**WHAT TO DO**
The records below are to be restated word for word, with every picture left out.
%%
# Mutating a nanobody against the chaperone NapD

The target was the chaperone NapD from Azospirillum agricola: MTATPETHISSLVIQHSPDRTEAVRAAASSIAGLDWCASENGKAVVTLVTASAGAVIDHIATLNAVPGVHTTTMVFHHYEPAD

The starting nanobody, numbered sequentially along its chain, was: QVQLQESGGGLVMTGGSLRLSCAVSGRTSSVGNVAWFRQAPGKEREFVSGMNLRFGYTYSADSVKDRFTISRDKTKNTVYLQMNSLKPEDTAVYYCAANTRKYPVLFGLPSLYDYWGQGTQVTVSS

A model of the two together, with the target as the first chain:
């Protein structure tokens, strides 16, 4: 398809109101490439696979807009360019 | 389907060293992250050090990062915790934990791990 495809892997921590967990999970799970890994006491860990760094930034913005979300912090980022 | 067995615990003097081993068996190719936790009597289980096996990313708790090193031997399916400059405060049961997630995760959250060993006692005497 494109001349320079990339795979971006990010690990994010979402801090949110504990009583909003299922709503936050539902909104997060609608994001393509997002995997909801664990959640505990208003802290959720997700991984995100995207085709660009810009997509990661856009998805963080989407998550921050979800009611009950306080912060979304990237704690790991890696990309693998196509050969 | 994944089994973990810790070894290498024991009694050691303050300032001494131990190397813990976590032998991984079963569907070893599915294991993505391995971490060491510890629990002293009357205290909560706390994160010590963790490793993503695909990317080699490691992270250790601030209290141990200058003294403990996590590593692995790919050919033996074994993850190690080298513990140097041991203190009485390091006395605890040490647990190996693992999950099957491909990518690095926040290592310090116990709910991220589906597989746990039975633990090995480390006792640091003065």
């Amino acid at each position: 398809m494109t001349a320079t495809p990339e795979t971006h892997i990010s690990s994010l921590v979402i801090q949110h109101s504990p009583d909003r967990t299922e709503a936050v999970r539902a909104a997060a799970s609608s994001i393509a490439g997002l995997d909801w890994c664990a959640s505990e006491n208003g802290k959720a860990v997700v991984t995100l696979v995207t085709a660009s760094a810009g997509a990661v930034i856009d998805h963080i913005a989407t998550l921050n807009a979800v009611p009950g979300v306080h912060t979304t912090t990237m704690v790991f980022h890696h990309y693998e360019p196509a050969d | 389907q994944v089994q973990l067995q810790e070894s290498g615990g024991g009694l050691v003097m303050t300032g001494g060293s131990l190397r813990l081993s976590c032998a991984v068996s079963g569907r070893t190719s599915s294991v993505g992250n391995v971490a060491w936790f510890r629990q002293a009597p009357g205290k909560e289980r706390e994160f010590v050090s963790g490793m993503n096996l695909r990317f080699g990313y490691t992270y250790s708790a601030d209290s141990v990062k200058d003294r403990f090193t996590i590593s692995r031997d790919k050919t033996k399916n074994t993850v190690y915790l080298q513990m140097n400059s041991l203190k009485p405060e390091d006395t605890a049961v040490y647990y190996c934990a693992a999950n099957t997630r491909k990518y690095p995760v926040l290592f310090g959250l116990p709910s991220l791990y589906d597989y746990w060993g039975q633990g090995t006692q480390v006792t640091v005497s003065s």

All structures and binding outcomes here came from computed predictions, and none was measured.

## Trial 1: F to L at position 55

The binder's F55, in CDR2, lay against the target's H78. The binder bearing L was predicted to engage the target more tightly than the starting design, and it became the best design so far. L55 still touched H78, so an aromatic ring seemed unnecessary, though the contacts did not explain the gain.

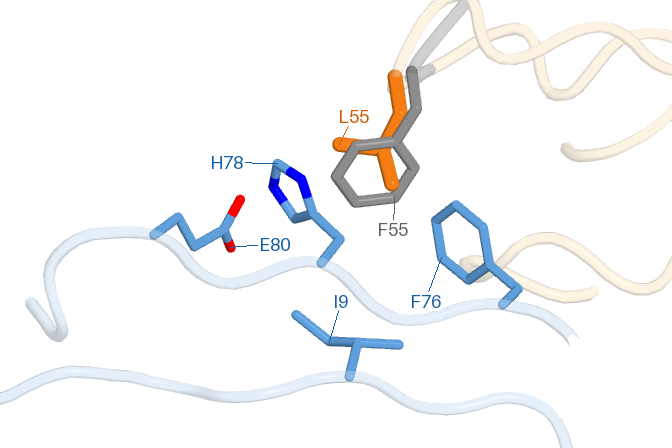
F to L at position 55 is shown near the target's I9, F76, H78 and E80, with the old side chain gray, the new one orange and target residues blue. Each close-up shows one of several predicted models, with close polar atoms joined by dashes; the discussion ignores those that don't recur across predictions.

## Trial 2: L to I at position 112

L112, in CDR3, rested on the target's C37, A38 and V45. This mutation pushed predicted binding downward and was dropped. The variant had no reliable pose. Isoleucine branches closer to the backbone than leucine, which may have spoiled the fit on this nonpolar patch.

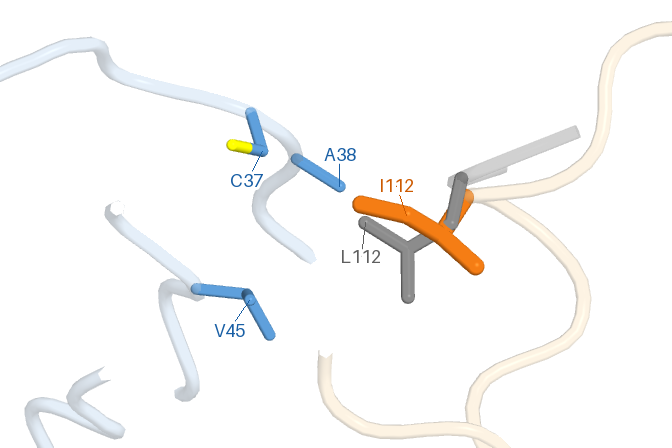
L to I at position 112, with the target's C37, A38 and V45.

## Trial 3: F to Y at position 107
%%
**RESPONSE BOX**
# Mutating a nanobody against the chaperone NapD

The target was the chaperone NapD from Azospirillum agricola: MTATPETHISSLVIQHSPDRTEAVRAAASSIAGLDWCASENGKAVVTLVTASAGAVIDHIATLNAVPGVHTTTMVFHHYEPAD

The starting nanobody, numbered sequentially along its chain, was: QVQLQESGGGLVMTGGSLRLSCAVSGRTSSVGNVAWFRQAPGKEREFVSGMNLRFGYTYSADSVKDRFTISRDKTKNTVYLQMNSLKPEDTAVYYCAANTRKYPVLFGLPSLYDYWGQGTQVTVSS

A model of the two together, with the target as the first chain:
């Protein structure tokens, strides 16, 4: 398809109101490439696979807009360019 | 389907060293992250050090990062915790934990791990 495809892997921590967990999970799970890994006491860990760094930034913005979300912090980022 | 067995615990003097081993068996190719936790009597289980096996990313708790090193031997399916400059405060049961997630995760959250060993006692005497 494109001349320079990339795979971006990010690990994010979402801090949110504990009583909003299922709503936050539902909104997060609608994001393509997002995997909801664990959640505990208003802290959720997700991984995100995207085709660009810009997509990661856009998805963080989407998550921050979800009611009950306080912060979304990237704690790991890696990309693998196509050969 | 994944089994973990810790070894290498024991009694050691303050300032001494131990190397813990976590032998991984079963569907070893599915294991993505391995971490060491510890629990002293009357205290909560706390994160010590963790490793993503695909990317080699490691992270250790601030209290141990200058003294403990996590590593692995790919050919033996074994993850190690080298513990140097041991203190009485390091006395605890040490647990190996693992999950099957491909990518690095926040290592310090116990709910991220589906597989746990039975633990090995480390006792640091003065």
């Amino acid at each position: 398809m494109t001349a320079t495809p990339e795979t971006h892997i990010s690990s994010l921590v979402i801090q949110h109101s504990p009583d909003r967990t299922e709503a936050v999970r539902a909104a997060a799970s609608s994001i393509a490439g997002l995997d909801w890994c664990a959640s505990e006491n208003g802290k959720a860990v997700v991984t995100l696979v995207t085709a660009s760094a810009g997509a990661v930034i856009d998805h963080i913005a989407t998550l921050n807009a979800v009611p009950g979300v306080h912060t979304t912090t990237m704690v790991f980022h890696h990309y693998e360019p196509a050969d | 389907q994944v089994q973990l067995q810790e070894s290498g615990g024991g009694l050691v003097m303050t300032g001494g060293s131990l190397r813990l081993s976590c032998a991984v068996s079963g569907r070893t190719s599915s294991v993505g992250n391995v971490a060491w936790f510890r629990q002293a009597p009357g205290k909560e289980r706390e994160f010590v050090s963790g490793m993503n096996l695909r990317f080699g990313y490691t992270y250790s708790a601030d209290s141990v990062k200058d003294r403990f090193t996590i590593s692995r031997d790919k050919t033996k399916n074994t993850v190690y915790l080298q513990m140097n400059s041991l203190k009485p405060e390091d006395t605890a049961v040490y647990y190996c934990a693992a999950n099957t997630r491909k990518y690095p995760v926040l290592f310090g959250l116990p709910s991220l791990y589906d597989y746990w060993g039975q633990g090995t006692q480390v006792t640091v005497s003065s």

All structures and binding outcomes here came from computed predictions, and none was measured.

## Trial 1: F to L at position 55

The binder's F55, in CDR2, lay against the target's H78. The binder bearing L was predicted to engage the target more tightly than the starting design, and it became the best design so far. L55 still touched H78, so an aromatic ring seemed unnecessary, though the contacts did not explain the gain.

F to L at position 55 is shown near the target's I9, F76, H78 and E80, with the old side chain gray, the new one orange and target residues blue. Each close-up shows one of several predicted models, with close polar atoms joined by dashes; the discussion ignores those that don't recur across predictions.

## Trial 2: L to I at position 112

L112, in CDR3, rested on the target's C37, A38 and V45. This mutation pushed predicted binding downward and was dropped. The variant had no reliable pose. Isoleucine branches closer to the backbone than leucine, which may have spoiled the fit on this nonpolar patch.

L to I at position 112, with the target's C37, A38 and V45.

## Trial 3: F to Y at position 107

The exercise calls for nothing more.